Escherichia coli McrA: Construction of recombinant forms of McrA and study of its binding to methylated DNA for use as a tool in epigenetic studies

Epigenetic research has become increasingly important to the understanding of cancer. Changes in the methylation status of cytosines within the CpG islands of tumor suppressor genes and oncogenes have been linked to human cancers. Methods for determining the methylation status of individual cytosines within the CpG islands of genes affecting oncogenesis are becoming an important area of study. Current techniques often involve the use of sodium bisulfate to differentiate between methylated and unmethylted cytosine, however this technique is not practical for genome-wide analysis of cytosine methylation. The Escherichia coli McrA protein is a putative m5C-specific nuclease known to bind HpaII methylated DNA sequences (Cm5CGG). It is a potential tool for epigenetic studies determining the methylation status of CpG islands, but its precise recognition sequence has remained undefined. Our research focused on developing recombinant forms of McrA able to enrich methylated DNA fragments in affinity purification. We cloned and characterized a recombinant McrA (rMcrA) protein, which is predicted to contain a Cys 4-Zn++ finger and a catalytically important histidine triad in its putative nuclease domain. These features allow rMcrA to bind to several metal chelate resins without addition of a poly-histidine affinity tag. This observation was used to develop an efficient protocol for the rapid purification of nearly homogeneous rMcrA. The native protein is a dimer with a high a-helical content as measured by circular dichroism analysis.

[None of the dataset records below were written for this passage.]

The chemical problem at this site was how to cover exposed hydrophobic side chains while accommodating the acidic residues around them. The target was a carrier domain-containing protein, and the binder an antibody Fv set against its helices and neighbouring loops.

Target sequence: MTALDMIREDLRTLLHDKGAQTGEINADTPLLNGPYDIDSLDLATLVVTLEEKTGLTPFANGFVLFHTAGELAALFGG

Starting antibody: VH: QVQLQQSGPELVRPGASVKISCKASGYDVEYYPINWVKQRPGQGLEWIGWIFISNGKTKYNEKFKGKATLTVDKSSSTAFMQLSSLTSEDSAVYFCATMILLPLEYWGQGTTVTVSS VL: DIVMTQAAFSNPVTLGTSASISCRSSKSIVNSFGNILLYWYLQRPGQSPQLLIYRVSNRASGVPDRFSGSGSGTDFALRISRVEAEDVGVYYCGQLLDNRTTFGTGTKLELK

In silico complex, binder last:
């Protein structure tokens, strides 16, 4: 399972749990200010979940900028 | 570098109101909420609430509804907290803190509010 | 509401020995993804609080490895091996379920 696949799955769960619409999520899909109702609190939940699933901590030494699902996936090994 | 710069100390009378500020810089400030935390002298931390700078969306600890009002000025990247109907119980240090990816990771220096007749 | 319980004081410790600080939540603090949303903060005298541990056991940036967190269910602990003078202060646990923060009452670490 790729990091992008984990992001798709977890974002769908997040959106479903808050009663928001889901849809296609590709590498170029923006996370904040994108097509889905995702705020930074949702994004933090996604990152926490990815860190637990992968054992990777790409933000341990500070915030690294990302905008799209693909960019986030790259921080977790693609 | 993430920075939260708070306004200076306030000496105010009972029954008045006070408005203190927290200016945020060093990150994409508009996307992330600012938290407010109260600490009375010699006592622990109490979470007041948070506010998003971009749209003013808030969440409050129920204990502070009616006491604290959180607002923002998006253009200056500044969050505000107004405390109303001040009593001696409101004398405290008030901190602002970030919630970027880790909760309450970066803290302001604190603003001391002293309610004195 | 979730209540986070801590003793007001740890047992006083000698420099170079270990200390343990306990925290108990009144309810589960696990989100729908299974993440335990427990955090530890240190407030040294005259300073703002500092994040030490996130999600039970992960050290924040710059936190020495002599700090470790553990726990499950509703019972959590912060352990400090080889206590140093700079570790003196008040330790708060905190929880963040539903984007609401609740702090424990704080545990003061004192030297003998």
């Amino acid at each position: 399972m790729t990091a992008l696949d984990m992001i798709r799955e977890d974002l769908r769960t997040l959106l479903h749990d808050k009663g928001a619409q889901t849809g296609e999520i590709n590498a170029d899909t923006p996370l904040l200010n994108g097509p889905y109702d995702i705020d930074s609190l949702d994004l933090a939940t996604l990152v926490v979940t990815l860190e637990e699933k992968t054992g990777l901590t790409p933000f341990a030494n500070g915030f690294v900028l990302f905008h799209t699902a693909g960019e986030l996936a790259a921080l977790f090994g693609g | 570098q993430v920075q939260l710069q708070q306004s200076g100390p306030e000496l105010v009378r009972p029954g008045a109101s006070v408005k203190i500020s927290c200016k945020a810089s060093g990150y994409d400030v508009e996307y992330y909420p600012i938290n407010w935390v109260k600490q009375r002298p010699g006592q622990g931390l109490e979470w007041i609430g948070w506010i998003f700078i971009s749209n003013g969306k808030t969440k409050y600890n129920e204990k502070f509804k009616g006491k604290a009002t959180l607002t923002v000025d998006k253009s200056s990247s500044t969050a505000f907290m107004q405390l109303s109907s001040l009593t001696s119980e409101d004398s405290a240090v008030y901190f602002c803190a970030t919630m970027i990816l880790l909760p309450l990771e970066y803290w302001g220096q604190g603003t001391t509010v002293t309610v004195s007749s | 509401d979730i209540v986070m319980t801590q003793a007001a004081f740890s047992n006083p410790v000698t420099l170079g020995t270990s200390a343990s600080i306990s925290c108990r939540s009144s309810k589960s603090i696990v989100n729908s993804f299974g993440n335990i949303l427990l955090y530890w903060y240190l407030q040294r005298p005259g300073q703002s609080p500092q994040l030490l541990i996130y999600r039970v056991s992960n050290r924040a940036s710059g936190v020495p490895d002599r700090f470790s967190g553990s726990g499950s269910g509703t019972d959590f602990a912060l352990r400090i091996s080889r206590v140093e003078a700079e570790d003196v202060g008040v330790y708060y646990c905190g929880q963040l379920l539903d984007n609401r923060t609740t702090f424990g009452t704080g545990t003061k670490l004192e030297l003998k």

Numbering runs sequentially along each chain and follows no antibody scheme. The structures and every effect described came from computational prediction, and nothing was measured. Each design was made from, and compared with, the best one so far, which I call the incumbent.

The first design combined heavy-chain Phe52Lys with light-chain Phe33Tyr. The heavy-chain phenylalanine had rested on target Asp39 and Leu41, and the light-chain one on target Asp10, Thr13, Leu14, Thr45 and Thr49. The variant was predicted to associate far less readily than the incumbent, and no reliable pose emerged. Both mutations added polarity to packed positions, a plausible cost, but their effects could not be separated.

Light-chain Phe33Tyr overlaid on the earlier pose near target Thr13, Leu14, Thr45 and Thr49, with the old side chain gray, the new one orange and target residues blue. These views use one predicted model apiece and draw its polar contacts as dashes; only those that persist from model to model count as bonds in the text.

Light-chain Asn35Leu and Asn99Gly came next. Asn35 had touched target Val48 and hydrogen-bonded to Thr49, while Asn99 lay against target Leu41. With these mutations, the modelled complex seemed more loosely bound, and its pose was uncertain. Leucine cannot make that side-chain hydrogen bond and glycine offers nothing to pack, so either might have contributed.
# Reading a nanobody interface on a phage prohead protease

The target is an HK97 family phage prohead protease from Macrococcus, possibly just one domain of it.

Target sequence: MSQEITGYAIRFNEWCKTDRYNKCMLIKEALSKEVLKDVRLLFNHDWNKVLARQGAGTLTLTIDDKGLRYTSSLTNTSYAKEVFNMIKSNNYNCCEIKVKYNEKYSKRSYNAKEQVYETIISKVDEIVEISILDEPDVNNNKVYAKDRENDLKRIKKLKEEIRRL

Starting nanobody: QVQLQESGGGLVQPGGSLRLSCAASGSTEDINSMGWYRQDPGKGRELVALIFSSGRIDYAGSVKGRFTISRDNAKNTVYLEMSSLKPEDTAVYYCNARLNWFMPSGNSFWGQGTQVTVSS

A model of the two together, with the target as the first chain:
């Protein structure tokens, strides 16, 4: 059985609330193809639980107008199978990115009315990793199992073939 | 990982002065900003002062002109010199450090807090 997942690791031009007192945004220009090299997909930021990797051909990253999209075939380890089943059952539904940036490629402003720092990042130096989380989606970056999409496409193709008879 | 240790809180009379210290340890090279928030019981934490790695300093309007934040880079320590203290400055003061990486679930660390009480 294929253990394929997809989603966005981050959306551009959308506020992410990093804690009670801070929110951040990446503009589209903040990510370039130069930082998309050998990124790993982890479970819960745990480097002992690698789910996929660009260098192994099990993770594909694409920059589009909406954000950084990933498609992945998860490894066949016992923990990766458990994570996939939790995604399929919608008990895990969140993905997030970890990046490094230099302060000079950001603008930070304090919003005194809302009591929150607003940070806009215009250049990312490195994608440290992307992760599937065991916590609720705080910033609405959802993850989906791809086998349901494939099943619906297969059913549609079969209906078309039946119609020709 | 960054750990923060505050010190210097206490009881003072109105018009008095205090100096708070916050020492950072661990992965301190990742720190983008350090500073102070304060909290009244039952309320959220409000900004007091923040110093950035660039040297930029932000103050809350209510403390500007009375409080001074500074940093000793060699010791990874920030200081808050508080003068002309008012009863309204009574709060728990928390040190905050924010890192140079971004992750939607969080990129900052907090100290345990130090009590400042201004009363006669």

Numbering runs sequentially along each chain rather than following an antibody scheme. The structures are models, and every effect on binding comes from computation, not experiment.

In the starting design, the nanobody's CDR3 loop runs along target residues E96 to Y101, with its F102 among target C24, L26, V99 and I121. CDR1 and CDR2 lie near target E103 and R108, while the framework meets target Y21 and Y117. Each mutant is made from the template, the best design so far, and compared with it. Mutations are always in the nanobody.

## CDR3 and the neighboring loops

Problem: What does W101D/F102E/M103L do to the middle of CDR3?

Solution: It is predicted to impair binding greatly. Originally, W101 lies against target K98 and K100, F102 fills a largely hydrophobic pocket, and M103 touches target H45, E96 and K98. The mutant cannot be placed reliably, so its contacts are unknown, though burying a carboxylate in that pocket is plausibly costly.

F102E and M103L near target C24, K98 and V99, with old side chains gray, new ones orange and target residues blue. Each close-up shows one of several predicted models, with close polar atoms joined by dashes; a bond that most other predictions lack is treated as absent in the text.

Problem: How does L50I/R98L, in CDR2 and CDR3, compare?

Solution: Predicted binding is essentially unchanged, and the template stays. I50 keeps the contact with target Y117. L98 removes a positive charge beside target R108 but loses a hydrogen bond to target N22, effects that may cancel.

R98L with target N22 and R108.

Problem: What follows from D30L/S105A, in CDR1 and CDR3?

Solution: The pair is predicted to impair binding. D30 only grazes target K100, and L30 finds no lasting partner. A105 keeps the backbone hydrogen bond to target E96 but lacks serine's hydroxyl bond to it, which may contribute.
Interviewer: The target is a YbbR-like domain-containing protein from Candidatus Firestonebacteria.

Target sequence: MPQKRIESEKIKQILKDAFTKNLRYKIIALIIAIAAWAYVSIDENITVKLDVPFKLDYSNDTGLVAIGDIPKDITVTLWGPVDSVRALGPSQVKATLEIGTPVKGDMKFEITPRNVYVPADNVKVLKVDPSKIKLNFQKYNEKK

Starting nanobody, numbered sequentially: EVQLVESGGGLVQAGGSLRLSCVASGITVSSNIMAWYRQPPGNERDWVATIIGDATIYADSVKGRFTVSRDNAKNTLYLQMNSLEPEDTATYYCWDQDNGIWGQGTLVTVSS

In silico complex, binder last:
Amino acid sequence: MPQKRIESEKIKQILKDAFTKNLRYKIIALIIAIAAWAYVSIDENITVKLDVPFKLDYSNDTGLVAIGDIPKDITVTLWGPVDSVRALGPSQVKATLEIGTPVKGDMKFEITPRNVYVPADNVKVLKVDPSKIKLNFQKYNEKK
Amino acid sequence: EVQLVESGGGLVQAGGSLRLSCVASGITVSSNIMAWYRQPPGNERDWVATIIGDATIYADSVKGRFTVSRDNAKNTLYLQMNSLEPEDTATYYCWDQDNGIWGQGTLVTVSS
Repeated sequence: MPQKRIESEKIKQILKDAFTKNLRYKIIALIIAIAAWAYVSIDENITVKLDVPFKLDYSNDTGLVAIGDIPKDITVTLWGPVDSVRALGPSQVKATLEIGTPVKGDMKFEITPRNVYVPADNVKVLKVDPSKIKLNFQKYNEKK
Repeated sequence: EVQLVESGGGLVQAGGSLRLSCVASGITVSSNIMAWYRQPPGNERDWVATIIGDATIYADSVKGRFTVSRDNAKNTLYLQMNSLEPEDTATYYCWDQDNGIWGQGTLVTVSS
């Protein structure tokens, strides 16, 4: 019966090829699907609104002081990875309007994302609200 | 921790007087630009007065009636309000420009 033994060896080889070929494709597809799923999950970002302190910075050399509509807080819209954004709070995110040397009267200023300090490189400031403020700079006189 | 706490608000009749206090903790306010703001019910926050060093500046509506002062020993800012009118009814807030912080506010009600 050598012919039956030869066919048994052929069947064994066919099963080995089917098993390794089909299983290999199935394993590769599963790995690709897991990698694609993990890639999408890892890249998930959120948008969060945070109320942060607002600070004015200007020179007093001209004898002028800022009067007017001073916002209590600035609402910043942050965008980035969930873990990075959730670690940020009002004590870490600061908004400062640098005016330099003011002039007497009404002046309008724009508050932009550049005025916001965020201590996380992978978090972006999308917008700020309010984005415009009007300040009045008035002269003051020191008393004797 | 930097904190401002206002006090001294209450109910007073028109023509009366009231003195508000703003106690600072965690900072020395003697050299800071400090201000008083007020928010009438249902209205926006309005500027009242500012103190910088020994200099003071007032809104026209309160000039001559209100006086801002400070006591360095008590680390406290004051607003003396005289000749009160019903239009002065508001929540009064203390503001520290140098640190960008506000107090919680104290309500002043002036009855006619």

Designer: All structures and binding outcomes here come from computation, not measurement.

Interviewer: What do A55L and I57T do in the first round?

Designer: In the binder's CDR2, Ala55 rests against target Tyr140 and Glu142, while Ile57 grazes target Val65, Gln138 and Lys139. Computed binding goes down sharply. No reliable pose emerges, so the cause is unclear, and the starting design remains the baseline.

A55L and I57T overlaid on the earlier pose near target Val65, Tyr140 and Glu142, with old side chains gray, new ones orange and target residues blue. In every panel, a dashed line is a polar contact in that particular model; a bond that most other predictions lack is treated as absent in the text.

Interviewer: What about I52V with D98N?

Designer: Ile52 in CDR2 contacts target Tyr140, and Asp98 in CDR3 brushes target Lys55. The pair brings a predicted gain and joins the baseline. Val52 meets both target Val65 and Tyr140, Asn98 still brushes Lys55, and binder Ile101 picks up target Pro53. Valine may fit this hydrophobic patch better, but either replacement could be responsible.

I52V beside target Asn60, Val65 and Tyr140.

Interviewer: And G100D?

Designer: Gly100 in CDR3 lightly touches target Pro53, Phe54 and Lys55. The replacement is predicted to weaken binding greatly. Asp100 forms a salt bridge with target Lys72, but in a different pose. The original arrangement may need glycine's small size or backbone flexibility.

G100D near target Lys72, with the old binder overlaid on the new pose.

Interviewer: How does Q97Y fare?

To aid in determining McrA's binding specificity we cloned and expressed recombinant McrA with a C-terminal StrepII tag (rMcrA-S) to aid in protein purification and affinity capture of human DNA fragments with m5C residues. Sequence analysis of a subset of these fragments, and electrophoretic mobility shift assays with model methylated and unmethylated oligonucleotides suggest that the canonical binding site for rMcrA-S is N(Y>R) m5CGR. In addition to binding symmetrically HpaII methylated double-stranded DNA, rMcrA-S binds DNA containing a single, hemimethylated HpaII site; however, it does not bind mismatches of A, C, T, or U opposite the m5C residue but does bind if I is opposite the m5C. These observations may lead to development of rMcrA-S-based m5C detection assays independent of bisulfite modification.